* _Material for this exercise_:
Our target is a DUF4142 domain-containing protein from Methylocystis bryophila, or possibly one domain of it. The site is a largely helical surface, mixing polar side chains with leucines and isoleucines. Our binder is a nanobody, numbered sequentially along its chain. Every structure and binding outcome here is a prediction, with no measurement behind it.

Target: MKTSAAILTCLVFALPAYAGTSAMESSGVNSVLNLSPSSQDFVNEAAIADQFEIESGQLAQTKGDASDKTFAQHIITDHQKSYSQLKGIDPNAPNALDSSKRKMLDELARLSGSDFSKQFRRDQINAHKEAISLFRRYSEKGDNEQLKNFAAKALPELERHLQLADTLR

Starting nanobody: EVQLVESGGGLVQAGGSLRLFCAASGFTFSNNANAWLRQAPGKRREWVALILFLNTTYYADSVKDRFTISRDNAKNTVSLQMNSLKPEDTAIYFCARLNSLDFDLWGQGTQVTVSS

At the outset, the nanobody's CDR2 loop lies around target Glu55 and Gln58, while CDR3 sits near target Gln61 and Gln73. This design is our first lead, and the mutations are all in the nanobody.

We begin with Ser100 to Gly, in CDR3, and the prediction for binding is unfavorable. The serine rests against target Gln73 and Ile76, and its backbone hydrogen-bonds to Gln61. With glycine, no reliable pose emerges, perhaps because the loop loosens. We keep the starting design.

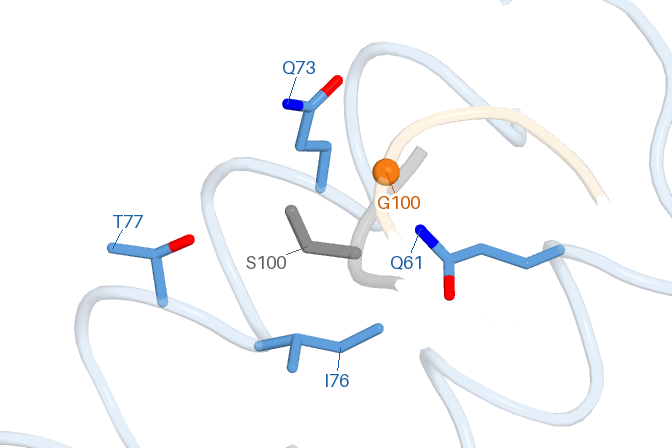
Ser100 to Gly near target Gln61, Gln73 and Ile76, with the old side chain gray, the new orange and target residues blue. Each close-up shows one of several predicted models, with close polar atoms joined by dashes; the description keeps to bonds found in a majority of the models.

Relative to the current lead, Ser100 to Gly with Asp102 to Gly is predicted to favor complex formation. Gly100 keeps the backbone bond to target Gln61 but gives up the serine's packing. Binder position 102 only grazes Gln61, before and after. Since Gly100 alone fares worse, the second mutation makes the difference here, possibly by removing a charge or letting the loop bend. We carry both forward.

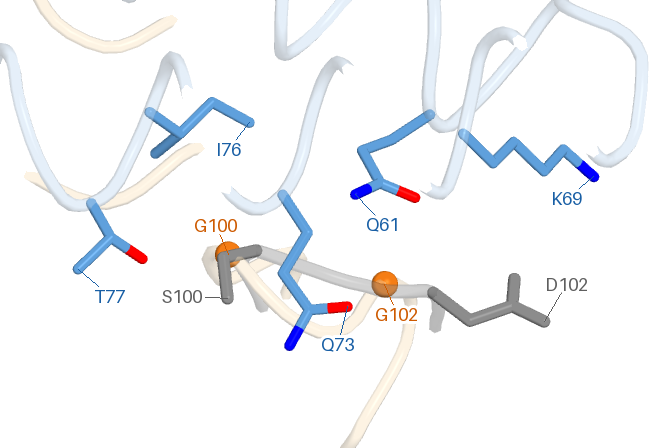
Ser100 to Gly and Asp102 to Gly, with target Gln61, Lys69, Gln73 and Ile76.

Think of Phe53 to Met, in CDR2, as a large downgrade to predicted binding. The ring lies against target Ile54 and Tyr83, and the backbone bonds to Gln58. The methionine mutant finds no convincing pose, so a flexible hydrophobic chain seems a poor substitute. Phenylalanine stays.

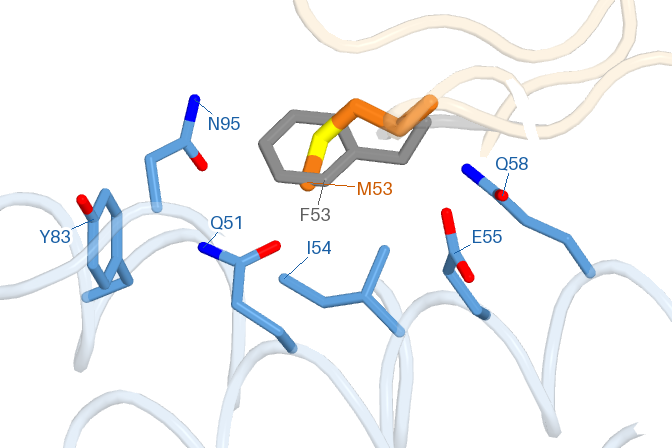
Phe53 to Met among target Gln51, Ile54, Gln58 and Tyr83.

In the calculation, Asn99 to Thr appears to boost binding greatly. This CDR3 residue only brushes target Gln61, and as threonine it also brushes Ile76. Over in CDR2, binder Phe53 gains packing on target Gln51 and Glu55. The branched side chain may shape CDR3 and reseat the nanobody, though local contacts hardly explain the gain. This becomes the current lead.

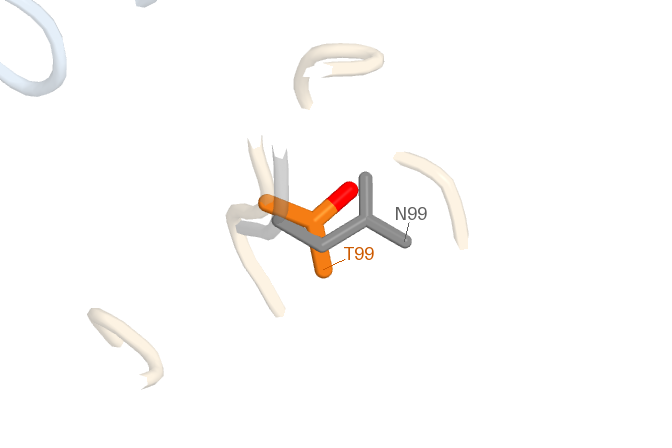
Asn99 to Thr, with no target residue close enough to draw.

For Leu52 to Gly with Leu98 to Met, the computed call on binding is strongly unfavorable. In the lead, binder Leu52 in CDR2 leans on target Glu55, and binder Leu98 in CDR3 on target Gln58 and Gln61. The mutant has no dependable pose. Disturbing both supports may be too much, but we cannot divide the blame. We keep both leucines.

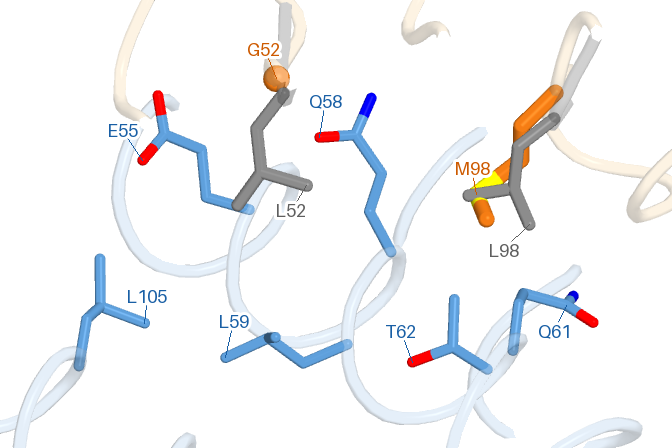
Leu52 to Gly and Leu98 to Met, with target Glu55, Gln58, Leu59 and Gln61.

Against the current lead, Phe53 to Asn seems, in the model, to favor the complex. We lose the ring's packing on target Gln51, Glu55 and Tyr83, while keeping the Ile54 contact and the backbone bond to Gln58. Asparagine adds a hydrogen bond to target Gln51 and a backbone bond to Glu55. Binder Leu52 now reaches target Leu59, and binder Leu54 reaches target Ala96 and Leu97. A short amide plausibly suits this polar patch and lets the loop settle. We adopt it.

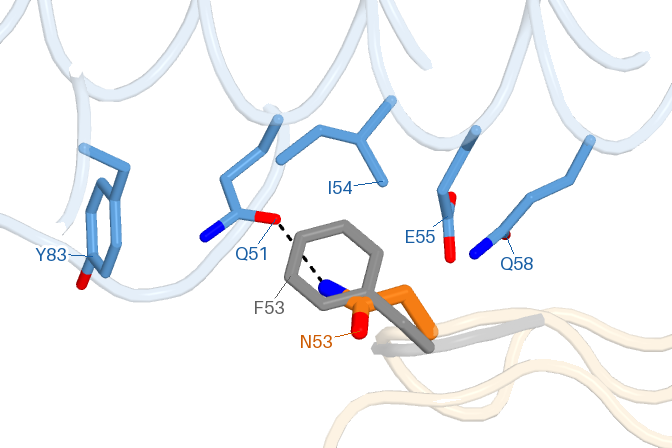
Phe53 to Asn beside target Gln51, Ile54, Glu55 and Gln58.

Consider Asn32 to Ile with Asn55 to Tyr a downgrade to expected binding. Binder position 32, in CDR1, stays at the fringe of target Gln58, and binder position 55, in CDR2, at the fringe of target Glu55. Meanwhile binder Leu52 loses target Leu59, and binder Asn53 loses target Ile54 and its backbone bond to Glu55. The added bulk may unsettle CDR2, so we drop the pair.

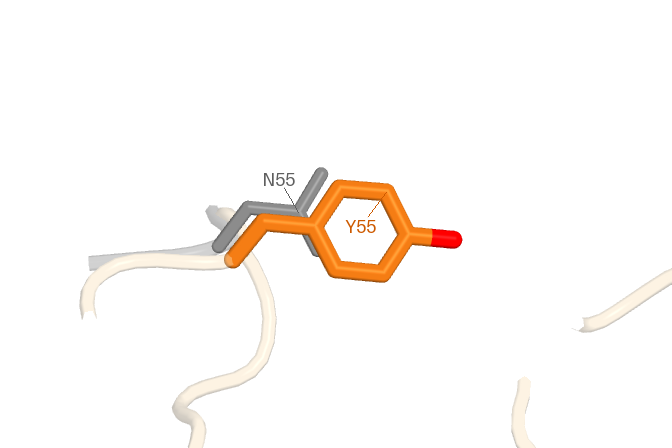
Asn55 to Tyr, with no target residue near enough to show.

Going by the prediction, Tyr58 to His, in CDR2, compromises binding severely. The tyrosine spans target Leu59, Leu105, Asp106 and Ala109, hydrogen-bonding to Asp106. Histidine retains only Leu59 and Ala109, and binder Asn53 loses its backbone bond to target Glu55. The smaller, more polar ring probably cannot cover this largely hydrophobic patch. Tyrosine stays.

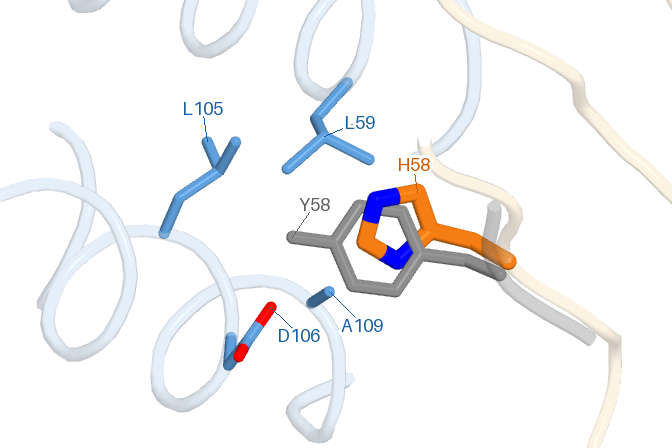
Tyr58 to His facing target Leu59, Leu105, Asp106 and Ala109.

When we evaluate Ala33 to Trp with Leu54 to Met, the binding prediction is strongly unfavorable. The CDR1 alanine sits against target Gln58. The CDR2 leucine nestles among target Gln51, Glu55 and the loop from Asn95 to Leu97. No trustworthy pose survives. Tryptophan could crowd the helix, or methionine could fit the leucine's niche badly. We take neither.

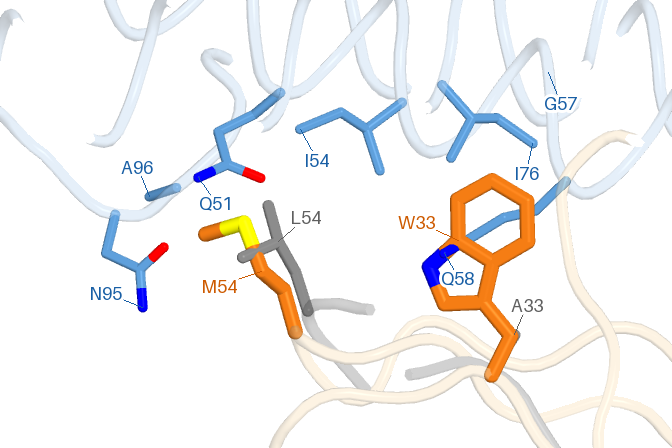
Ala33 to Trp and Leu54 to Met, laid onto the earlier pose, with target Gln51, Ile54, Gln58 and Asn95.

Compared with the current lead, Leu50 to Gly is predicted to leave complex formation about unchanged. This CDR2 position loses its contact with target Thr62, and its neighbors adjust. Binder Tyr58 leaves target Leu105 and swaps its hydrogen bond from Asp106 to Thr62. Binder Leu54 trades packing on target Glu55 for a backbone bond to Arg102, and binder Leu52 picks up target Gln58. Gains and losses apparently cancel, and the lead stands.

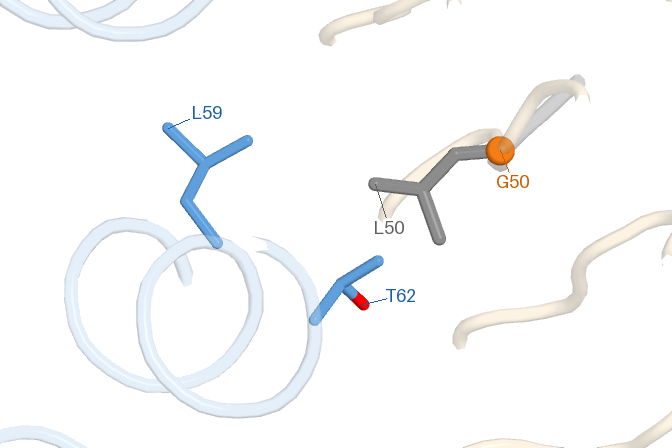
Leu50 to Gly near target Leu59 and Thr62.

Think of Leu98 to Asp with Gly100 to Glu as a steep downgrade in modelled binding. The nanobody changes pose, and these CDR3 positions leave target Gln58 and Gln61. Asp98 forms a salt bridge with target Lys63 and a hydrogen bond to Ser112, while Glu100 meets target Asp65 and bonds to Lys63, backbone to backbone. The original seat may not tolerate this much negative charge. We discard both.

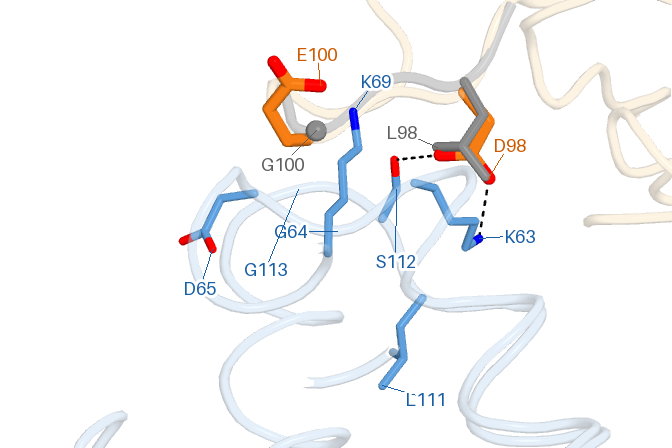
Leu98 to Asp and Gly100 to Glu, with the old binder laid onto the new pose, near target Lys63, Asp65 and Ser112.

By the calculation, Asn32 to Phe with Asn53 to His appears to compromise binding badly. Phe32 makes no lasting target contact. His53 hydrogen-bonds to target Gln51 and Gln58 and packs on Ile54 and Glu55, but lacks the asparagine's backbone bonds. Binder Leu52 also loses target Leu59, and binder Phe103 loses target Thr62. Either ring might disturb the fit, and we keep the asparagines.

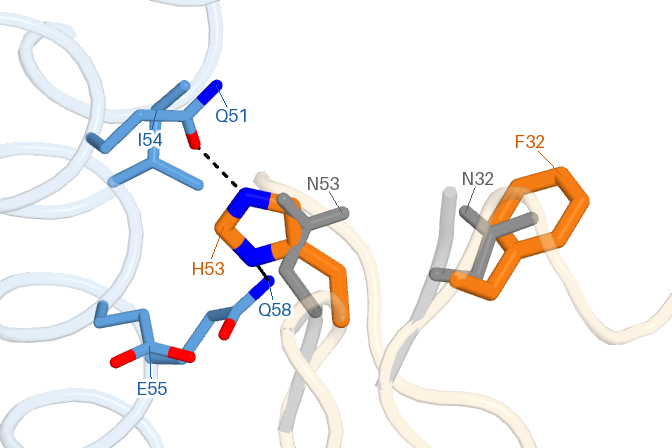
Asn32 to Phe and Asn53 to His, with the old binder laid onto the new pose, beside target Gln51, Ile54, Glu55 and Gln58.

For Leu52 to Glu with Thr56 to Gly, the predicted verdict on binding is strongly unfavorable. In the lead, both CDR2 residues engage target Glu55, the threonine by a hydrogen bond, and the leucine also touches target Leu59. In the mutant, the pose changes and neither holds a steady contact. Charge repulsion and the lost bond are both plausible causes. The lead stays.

* _What the task asks_: Transcribe the listing above verbatim. No picture belongs in the result.

* _Written answer_:
Our target is a DUF4142 domain-containing protein from Methylocystis bryophila, or possibly one domain of it. The site is a largely helical surface, mixing polar side chains with leucines and isoleucines. Our binder is a nanobody, numbered sequentially along its chain. Every structure and binding outcome here is a prediction, with no measurement behind it.

Target: MKTSAAILTCLVFALPAYAGTSAMESSGVNSVLNLSPSSQDFVNEAAIADQFEIESGQLAQTKGDASDKTFAQHIITDHQKSYSQLKGIDPNAPNALDSSKRKMLDELARLSGSDFSKQFRRDQINAHKEAISLFRRYSEKGDNEQLKNFAAKALPELERHLQLADTLR

Starting nanobody: EVQLVESGGGLVQAGGSLRLFCAASGFTFSNNANAWLRQAPGKRREWVALILFLNTTYYADSVKDRFTISRDNAKNTVSLQMNSLKPEDTAIYFCARLNSLDFDLWGQGTQVTVSS

At the outset, the nanobody's CDR2 loop lies around target Glu55 and Gln58, while CDR3 sits near target Gln61 and Gln73. This design is our first lead, and the mutations are all in the nanobody.

We begin with Ser100 to Gly, in CDR3, and the prediction for binding is unfavorable. The serine rests against target Gln73 and Ile76, and its backbone hydrogen-bonds to Gln61. With glycine, no reliable pose emerges, perhaps because the loop loosens. We keep the starting design.

Ser100 to Gly near target Gln61, Gln73 and Ile76, with the old side chain gray, the new orange and target residues blue. Each close-up shows one of several predicted models, with close polar atoms joined by dashes; the description keeps to bonds found in a majority of the models.

Relative to the current lead, Ser100 to Gly with Asp102 to Gly is predicted to favor complex formation. Gly100 keeps the backbone bond to target Gln61 but gives up the serine's packing. Binder position 102 only grazes Gln61, before and after. Since Gly100 alone fares worse, the second mutation makes the difference here, possibly by removing a charge or letting the loop bend. We carry both forward.

Ser100 to Gly and Asp102 to Gly, with target Gln61, Lys69, Gln73 and Ile76.

Think of Phe53 to Met, in CDR2, as a large downgrade to predicted binding. The ring lies against target Ile54 and Tyr83, and the backbone bonds to Gln58. The methionine mutant finds no convincing pose, so a flexible hydrophobic chain seems a poor substitute. Phenylalanine stays.

Phe53 to Met among target Gln51, Ile54, Gln58 and Tyr83.

In the calculation, Asn99 to Thr appears to boost binding greatly. This CDR3 residue only brushes target Gln61, and as threonine it also brushes Ile76. Over in CDR2, binder Phe53 gains packing on target Gln51 and Glu55. The branched side chain may shape CDR3 and reseat the nanobody, though local contacts hardly explain the gain. This becomes the current lead.

Asn99 to Thr, with no target residue close enough to draw.

For Leu52 to Gly with Leu98 to Met, the computed call on binding is strongly unfavorable. In the lead, binder Leu52 in CDR2 leans on target Glu55, and binder Leu98 in CDR3 on target Gln58 and Gln61. The mutant has no dependable pose. Disturbing both supports may be too much, but we cannot divide the blame. We keep both leucines.

Leu52 to Gly and Leu98 to Met, with target Glu55, Gln58, Leu59 and Gln61.

Against the current lead, Phe53 to Asn seems, in the model, to favor the complex. We lose the ring's packing on target Gln51, Glu55 and Tyr83, while keeping the Ile54 contact and the backbone bond to Gln58. Asparagine adds a hydrogen bond to target Gln51 and a backbone bond to Glu55. Binder Leu52 now reaches target Leu59, and binder Leu54 reaches target Ala96 and Leu97. A short amide plausibly suits this polar patch and lets the loop settle. We adopt it.

Phe53 to Asn beside target Gln51, Ile54, Glu55 and Gln58.

Consider Asn32 to Ile with Asn55 to Tyr a downgrade to expected binding. Binder position 32, in CDR1, stays at the fringe of target Gln58, and binder position 55, in CDR2, at the fringe of target Glu55. Meanwhile binder Leu52 loses target Leu59, and binder Asn53 loses target Ile54 and its backbone bond to Glu55. The added bulk may unsettle CDR2, so we drop the pair.

Asn55 to Tyr, with no target residue near enough to show.

Going by the prediction, Tyr58 to His, in CDR2, compromises binding severely. The tyrosine spans target Leu59, Leu105, Asp106 and Ala109, hydrogen-bonding to Asp106. Histidine retains only Leu59 and Ala109, and binder Asn53 loses its backbone bond to target Glu55. The smaller, more polar ring probably cannot cover this largely hydrophobic patch. Tyrosine stays.

Tyr58 to His facing target Leu59, Leu105, Asp106 and Ala109.

When we evaluate Ala33 to Trp with Leu54 to Met, the binding prediction is strongly unfavorable. The CDR1 alanine sits against target Gln58. The CDR2 leucine nestles among target Gln51, Glu55 and the loop from Asn95 to Leu97. No trustworthy pose survives. Tryptophan could crowd the helix, or methionine could fit the leucine's niche badly. We take neither.

Ala33 to Trp and Leu54 to Met, laid onto the earlier pose, with target Gln51, Ile54, Gln58 and Asn95.

Compared with the current lead, Leu50 to Gly is predicted to leave complex formation about unchanged. This CDR2 position loses its contact with target Thr62, and its neighbors adjust. Binder Tyr58 leaves target Leu105 and swaps its hydrogen bond from Asp106 to Thr62. Binder Leu54 trades packing on target Glu55 for a backbone bond to Arg102, and binder Leu52 picks up target Gln58. Gains and losses apparently cancel, and the lead stands.

Leu50 to Gly near target Leu59 and Thr62.

Think of Leu98 to Asp with Gly100 to Glu as a steep downgrade in modelled binding. The nanobody changes pose, and these CDR3 positions leave target Gln58 and Gln61. Asp98 forms a salt bridge with target Lys63 and a hydrogen bond to Ser112, while Glu100 meets target Asp65 and bonds to Lys63, backbone to backbone. The original seat may not tolerate this much negative charge. We discard both.

Leu98 to Asp and Gly100 to Glu, with the old binder laid onto the new pose, near target Lys63, Asp65 and Ser112.

By the calculation, Asn32 to Phe with Asn53 to His appears to compromise binding badly. Phe32 makes no lasting target contact. His53 hydrogen-bonds to target Gln51 and Gln58 and packs on Ile54 and Glu55, but lacks the asparagine's backbone bonds. Binder Leu52 also loses target Leu59, and binder Phe103 loses target Thr62. Either ring might disturb the fit, and we keep the asparagines.

Asn32 to Phe and Asn53 to His, with the old binder laid onto the new pose, beside target Gln51, Ile54, Glu55 and Gln58.

For Leu52 to Glu with Thr56 to Gly, the predicted verdict on binding is strongly unfavorable. In the lead, both CDR2 residues engage target Glu55, the threonine by a hydrogen bond, and the leucine also touches target Leu59. In the mutant, the pose changes and neither holds a steady contact. Charge repulsion and the lost bond are both plausible causes. The lead stays.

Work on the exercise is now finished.